* Dataset:
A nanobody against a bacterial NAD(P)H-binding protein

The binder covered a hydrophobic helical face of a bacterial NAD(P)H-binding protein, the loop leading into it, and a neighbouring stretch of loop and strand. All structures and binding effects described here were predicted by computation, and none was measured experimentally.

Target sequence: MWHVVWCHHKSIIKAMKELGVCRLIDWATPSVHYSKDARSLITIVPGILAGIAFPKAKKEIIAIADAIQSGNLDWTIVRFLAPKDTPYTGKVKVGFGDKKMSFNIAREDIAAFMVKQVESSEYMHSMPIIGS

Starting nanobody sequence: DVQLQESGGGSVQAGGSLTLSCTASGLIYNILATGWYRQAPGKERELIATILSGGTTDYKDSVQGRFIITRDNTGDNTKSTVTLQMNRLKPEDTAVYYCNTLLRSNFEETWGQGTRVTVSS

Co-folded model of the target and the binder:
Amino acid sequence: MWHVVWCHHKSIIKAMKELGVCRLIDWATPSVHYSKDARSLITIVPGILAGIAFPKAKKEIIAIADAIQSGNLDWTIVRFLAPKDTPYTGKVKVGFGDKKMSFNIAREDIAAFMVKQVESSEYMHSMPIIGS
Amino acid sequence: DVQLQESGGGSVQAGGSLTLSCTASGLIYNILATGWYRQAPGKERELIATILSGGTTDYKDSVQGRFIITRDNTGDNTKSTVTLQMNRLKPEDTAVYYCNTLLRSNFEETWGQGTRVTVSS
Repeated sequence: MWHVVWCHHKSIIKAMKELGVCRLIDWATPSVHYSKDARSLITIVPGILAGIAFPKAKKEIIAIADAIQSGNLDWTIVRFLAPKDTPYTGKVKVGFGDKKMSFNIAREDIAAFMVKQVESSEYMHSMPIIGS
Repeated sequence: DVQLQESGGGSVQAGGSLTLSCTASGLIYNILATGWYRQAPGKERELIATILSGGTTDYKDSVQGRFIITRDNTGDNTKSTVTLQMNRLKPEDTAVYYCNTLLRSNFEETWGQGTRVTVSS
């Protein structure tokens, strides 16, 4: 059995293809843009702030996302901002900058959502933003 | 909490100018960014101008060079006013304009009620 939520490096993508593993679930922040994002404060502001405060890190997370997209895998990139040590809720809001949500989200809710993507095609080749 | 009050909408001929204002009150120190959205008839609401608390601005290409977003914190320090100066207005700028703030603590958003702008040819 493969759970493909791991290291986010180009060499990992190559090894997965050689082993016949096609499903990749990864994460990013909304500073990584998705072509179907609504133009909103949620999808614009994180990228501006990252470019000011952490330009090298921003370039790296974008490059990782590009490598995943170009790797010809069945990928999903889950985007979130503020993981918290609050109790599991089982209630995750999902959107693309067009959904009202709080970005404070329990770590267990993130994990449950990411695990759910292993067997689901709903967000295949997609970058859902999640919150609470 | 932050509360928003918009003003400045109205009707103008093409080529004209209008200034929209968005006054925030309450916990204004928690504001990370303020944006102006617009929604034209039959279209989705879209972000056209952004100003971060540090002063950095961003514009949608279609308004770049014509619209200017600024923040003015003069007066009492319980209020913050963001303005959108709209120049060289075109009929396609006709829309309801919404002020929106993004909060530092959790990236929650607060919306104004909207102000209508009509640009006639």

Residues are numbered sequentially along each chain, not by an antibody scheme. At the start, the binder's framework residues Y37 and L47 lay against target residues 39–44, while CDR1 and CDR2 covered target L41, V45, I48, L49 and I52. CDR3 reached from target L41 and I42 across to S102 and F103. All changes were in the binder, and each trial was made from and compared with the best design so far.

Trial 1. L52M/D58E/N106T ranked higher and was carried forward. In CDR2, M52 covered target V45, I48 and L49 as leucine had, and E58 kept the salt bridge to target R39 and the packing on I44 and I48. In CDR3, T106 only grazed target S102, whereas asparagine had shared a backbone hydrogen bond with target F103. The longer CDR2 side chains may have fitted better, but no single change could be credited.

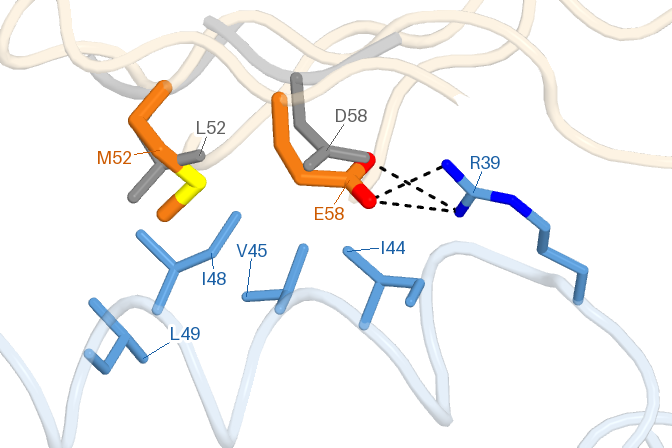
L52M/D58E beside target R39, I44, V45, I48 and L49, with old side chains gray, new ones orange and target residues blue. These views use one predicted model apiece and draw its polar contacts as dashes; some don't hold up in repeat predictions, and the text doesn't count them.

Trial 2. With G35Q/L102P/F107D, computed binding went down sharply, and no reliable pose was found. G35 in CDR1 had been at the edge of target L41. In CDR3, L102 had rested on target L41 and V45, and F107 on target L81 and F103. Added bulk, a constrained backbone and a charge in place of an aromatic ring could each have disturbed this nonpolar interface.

--

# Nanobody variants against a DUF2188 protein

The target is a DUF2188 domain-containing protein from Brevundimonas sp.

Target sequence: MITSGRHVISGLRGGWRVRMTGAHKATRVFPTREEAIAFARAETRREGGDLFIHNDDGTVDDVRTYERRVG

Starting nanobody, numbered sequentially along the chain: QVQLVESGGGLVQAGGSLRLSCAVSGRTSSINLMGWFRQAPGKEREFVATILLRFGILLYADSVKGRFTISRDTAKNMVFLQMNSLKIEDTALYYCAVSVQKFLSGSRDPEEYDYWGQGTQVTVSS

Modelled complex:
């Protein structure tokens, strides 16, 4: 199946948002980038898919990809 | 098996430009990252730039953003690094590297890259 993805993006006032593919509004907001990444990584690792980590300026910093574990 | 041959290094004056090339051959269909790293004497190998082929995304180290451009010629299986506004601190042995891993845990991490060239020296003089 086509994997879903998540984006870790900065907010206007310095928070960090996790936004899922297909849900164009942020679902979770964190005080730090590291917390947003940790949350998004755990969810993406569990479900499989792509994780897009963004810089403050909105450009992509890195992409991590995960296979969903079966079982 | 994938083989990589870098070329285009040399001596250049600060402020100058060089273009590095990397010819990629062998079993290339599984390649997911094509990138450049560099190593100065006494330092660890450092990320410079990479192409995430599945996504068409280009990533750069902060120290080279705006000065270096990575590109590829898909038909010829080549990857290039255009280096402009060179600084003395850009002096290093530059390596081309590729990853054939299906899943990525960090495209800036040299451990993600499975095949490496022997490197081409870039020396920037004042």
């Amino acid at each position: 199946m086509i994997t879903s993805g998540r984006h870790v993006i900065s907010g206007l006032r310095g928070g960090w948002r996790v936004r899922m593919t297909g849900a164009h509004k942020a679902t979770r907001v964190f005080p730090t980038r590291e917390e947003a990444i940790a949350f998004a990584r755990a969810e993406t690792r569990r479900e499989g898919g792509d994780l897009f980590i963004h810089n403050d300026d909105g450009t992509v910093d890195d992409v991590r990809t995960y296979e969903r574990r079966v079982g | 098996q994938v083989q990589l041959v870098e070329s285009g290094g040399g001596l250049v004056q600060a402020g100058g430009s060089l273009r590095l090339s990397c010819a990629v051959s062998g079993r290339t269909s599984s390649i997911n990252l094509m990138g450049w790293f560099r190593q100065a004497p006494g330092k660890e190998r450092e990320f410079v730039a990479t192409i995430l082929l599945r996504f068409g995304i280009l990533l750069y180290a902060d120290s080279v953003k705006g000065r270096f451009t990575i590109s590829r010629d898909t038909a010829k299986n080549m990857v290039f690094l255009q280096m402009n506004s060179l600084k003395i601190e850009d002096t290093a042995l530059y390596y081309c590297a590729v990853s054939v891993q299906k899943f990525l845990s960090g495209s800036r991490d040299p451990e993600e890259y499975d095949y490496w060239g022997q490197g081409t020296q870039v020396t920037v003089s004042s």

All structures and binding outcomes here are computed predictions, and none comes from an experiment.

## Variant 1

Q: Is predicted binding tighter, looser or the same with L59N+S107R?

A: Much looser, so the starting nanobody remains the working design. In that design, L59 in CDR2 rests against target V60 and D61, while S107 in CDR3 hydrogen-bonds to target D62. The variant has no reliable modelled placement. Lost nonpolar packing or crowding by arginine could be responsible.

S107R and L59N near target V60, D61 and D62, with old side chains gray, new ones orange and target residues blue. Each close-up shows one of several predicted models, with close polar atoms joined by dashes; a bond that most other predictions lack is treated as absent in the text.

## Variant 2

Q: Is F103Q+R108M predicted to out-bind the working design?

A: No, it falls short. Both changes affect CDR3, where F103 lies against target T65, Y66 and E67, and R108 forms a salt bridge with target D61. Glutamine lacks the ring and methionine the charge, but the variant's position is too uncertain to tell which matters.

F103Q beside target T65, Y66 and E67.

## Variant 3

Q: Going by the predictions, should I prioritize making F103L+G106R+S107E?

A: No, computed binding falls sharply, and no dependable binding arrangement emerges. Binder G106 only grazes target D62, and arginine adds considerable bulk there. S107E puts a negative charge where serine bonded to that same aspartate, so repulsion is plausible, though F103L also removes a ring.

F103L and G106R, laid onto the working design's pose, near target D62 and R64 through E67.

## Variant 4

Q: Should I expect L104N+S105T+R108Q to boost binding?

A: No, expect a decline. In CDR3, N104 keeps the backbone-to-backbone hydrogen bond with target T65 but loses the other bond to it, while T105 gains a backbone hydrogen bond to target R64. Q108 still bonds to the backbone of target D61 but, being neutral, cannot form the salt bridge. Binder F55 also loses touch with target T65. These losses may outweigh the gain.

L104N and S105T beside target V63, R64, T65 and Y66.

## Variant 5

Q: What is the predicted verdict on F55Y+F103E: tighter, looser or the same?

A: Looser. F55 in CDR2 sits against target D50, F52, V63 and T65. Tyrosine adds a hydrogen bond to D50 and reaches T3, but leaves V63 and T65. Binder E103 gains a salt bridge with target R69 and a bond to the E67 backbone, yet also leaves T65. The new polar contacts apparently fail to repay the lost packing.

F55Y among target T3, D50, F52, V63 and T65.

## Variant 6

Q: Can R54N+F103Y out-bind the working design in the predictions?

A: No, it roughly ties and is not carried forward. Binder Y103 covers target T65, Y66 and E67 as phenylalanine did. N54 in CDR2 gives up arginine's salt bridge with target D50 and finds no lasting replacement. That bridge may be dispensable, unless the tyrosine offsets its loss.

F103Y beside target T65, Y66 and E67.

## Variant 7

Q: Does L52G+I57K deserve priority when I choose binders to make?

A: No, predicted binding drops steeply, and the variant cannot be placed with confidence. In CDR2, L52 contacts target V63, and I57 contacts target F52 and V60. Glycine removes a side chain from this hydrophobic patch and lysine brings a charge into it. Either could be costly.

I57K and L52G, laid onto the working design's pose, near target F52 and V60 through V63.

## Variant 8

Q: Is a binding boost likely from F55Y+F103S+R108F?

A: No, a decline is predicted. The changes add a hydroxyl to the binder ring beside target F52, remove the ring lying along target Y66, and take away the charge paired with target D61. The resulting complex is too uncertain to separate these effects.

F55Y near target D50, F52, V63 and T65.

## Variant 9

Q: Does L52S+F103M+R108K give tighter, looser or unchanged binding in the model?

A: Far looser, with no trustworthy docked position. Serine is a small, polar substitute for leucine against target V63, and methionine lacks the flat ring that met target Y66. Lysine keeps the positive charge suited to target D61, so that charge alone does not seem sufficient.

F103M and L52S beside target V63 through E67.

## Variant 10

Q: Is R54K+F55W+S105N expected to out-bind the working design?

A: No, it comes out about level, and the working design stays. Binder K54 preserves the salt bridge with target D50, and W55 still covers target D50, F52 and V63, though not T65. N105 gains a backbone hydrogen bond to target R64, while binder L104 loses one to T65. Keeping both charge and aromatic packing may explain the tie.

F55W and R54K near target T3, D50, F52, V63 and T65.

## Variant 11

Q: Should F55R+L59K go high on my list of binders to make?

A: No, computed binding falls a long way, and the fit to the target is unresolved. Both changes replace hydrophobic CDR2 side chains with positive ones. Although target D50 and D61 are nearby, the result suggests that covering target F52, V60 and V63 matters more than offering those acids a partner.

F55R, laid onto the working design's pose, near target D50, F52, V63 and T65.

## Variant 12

* What to produce: Copy, exactly and only, the lines above that begin with the one containing "A: No, predicted" and finish with the one containing "## Variant 9".

* Result of this exercise:
A: No, predicted binding drops steeply, and the variant cannot be placed with confidence. In CDR2, L52 contacts target V63, and I57 contacts target F52 and V60. Glycine removes a side chain from this hydrophobic patch and lysine brings a charge into it. Either could be costly.

I57K and L52G, laid onto the working design's pose, near target F52 and V60 through V63.

## Variant 8

Q: Is a binding boost likely from F55Y+F103S+R108F?

A: No, a decline is predicted. The changes add a hydroxyl to the binder ring beside target F52, remove the ring lying along target Y66, and take away the charge paired with target D61. The resulting complex is too uncertain to separate these effects.

F55Y near target D50, F52, V63 and T65.

## Variant 9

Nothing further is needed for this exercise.